Segment Start: EXTRACTED MATERIAL

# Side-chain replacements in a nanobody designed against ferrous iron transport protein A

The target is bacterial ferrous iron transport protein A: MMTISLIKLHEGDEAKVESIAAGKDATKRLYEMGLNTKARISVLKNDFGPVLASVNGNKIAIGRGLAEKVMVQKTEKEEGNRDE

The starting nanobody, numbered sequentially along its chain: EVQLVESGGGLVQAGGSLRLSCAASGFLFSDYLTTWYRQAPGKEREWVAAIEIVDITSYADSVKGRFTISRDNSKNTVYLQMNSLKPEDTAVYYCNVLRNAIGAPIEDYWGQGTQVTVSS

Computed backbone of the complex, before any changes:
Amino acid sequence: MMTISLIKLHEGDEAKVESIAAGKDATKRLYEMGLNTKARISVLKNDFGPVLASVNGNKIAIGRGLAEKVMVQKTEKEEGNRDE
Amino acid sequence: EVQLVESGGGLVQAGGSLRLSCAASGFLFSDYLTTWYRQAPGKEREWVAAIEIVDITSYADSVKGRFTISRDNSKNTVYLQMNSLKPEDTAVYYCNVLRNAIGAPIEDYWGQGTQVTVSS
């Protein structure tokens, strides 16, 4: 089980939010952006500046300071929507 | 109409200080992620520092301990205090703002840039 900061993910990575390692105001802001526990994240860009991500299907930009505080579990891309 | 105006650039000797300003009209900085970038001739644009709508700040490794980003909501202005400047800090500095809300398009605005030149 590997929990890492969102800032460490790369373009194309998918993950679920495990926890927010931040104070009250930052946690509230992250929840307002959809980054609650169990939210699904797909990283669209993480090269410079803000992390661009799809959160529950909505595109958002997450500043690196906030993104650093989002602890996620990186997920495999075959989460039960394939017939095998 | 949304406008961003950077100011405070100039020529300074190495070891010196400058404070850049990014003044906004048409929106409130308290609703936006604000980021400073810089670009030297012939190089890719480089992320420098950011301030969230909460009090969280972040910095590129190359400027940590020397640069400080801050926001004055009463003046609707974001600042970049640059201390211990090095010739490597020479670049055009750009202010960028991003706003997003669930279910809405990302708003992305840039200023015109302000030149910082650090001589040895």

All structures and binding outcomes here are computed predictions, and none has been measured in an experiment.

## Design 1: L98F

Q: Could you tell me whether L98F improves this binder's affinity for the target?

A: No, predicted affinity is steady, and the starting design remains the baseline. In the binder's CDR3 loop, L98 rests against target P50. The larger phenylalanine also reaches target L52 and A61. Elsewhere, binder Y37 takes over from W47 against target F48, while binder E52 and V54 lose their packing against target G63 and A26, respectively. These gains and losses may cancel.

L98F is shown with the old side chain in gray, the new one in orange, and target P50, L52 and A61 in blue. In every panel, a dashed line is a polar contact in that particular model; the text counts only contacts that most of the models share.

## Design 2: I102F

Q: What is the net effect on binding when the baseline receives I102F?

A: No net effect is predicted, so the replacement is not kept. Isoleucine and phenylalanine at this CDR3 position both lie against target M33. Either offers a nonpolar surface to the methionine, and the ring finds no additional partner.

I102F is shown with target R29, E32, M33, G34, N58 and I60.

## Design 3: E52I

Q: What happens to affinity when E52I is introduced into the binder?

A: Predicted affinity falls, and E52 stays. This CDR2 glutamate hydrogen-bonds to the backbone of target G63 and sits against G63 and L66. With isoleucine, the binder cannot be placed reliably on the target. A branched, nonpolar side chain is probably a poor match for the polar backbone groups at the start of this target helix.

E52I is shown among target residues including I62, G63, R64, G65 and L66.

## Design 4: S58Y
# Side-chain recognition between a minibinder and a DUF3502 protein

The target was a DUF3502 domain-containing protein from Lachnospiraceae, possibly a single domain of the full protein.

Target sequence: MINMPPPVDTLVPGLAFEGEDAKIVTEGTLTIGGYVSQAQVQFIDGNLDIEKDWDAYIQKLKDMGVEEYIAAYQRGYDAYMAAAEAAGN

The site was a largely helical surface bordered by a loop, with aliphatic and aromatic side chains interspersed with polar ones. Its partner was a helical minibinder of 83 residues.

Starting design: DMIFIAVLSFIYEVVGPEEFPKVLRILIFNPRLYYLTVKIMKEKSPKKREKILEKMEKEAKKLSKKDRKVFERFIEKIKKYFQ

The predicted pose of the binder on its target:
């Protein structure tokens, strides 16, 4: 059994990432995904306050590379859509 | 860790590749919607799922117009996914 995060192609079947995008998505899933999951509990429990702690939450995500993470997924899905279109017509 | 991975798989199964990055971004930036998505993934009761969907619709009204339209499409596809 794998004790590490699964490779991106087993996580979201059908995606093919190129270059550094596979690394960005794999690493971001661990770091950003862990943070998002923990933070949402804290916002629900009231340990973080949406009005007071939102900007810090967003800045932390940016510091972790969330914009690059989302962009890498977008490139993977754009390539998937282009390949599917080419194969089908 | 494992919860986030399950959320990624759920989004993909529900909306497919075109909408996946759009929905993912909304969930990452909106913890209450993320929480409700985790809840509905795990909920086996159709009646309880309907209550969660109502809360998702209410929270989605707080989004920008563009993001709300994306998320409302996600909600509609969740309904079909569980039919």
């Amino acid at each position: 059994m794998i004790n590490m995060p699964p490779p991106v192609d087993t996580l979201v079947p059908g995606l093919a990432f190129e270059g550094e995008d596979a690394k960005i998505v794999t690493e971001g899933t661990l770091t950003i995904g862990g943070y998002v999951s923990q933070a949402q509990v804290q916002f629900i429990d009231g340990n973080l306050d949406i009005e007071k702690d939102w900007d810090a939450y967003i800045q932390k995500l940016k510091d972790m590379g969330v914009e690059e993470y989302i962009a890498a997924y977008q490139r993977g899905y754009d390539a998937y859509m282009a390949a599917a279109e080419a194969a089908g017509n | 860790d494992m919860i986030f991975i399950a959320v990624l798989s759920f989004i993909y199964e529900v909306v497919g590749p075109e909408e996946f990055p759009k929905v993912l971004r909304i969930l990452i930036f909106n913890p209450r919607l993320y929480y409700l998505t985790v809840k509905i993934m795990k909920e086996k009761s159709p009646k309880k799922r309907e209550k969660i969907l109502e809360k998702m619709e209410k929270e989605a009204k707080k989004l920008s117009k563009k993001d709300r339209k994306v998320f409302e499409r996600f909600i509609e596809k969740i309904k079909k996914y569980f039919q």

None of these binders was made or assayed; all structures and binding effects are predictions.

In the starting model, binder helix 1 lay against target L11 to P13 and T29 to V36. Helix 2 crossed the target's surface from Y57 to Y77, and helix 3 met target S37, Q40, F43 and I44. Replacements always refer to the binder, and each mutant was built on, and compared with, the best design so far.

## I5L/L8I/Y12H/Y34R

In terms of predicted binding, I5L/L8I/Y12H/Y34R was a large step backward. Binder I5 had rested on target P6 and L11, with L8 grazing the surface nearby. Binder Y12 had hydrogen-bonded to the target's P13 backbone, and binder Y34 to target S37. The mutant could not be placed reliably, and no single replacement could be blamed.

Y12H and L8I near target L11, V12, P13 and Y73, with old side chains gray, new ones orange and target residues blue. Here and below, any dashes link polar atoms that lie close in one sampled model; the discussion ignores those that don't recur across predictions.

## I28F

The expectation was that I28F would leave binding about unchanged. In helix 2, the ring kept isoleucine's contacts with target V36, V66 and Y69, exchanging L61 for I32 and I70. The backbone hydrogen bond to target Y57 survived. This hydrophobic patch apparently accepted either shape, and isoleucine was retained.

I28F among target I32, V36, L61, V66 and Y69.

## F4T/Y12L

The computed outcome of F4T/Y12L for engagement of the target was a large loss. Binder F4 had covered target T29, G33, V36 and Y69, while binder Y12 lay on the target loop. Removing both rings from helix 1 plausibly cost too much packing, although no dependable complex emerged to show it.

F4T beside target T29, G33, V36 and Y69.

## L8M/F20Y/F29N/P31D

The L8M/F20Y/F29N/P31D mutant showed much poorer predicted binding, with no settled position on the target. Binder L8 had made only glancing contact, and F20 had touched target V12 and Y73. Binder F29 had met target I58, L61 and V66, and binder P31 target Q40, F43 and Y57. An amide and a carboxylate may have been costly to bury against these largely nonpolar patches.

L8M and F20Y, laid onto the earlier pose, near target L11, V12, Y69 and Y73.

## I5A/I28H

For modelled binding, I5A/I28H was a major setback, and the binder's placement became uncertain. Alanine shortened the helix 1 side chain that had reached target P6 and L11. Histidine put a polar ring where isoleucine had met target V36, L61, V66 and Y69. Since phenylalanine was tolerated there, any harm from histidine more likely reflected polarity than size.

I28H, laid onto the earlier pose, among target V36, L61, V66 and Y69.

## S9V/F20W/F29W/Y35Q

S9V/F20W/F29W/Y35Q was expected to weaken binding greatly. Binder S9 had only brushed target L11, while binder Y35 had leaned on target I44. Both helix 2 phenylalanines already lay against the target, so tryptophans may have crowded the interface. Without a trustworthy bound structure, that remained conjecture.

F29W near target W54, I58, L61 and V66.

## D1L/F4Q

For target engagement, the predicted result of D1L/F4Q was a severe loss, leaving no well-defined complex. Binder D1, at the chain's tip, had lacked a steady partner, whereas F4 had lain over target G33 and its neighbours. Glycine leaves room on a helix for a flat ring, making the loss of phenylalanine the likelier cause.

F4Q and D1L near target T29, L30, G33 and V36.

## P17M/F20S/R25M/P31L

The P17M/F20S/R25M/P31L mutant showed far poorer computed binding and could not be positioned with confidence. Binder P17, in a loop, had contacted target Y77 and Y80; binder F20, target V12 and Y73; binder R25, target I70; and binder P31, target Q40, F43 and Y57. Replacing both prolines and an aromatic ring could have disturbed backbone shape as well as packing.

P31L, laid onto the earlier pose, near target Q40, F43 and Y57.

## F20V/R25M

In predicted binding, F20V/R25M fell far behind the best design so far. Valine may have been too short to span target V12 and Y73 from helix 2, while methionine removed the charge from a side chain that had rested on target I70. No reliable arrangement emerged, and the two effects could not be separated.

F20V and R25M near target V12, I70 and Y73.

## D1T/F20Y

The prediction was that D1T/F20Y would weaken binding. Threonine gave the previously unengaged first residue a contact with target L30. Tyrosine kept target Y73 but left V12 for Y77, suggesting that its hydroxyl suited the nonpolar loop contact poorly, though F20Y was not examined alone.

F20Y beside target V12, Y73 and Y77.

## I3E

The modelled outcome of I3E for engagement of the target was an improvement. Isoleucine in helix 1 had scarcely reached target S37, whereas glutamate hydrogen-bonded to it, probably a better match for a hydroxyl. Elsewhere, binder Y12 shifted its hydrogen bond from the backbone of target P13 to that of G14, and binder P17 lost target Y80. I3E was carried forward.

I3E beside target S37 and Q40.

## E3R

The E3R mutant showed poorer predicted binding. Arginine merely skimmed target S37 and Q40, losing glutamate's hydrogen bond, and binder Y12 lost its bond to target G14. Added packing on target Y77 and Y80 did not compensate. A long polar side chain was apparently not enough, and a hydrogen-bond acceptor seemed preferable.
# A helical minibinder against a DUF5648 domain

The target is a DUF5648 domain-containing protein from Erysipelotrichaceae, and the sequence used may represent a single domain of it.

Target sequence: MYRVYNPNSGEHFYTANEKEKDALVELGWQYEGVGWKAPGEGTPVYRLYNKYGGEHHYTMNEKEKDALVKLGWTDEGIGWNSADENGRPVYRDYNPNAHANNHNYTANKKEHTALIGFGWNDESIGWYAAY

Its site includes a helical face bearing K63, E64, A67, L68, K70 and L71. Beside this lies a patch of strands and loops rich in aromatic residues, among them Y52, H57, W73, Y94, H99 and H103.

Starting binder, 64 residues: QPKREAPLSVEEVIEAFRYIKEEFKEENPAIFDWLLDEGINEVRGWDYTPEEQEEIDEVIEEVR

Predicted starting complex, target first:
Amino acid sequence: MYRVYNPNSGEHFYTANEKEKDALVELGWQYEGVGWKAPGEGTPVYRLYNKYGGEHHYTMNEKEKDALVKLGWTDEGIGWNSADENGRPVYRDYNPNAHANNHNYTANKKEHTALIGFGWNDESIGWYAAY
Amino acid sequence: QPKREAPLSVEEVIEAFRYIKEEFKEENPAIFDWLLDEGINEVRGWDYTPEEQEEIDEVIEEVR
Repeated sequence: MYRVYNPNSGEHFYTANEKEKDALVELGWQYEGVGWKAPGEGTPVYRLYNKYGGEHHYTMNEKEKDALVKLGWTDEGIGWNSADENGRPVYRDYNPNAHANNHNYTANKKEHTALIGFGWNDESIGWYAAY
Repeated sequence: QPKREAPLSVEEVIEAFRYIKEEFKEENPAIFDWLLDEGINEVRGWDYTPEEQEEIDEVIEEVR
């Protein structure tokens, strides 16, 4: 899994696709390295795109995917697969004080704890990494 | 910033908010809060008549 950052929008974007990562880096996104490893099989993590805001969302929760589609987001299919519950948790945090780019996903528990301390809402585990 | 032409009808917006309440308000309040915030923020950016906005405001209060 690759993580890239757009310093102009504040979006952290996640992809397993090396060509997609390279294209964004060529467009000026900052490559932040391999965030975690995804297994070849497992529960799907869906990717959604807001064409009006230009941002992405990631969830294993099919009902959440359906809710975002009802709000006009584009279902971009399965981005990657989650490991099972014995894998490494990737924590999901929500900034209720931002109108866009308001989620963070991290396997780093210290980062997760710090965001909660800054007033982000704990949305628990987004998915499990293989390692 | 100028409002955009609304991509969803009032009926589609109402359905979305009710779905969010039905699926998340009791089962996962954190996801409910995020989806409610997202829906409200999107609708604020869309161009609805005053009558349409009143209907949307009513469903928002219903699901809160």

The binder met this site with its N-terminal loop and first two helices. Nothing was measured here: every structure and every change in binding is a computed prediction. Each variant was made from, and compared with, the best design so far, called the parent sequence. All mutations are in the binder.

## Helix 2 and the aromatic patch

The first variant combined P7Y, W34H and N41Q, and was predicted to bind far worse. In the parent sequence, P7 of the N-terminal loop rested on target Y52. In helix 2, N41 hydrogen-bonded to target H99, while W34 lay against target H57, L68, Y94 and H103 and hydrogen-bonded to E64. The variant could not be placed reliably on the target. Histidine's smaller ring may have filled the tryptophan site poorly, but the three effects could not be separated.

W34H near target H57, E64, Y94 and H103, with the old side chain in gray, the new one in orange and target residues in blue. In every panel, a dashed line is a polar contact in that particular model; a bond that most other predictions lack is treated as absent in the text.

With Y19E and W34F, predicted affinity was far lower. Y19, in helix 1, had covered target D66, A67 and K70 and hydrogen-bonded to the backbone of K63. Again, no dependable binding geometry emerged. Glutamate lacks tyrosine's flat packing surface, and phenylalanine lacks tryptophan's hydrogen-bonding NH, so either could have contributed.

Segment End: EXTRACTED MATERIAL

Retype word for word everything in the listing above from the line that holds "The site was" down to the line that holds "The predicted pose". Keep both end lines and leave out the rest.

The site was a largely helical surface bordered by a loop, with aliphatic and aromatic side chains interspersed with polar ones. Its partner was a helical minibinder of 83 residues.

Starting design: DMIFIAVLSFIYEVVGPEEFPKVLRILIFNPRLYYLTVKIMKEKSPKKREKILEKMEKEAKKLSKKDRKVFERFIEKIKKYFQ

The predicted pose of the binder on its target:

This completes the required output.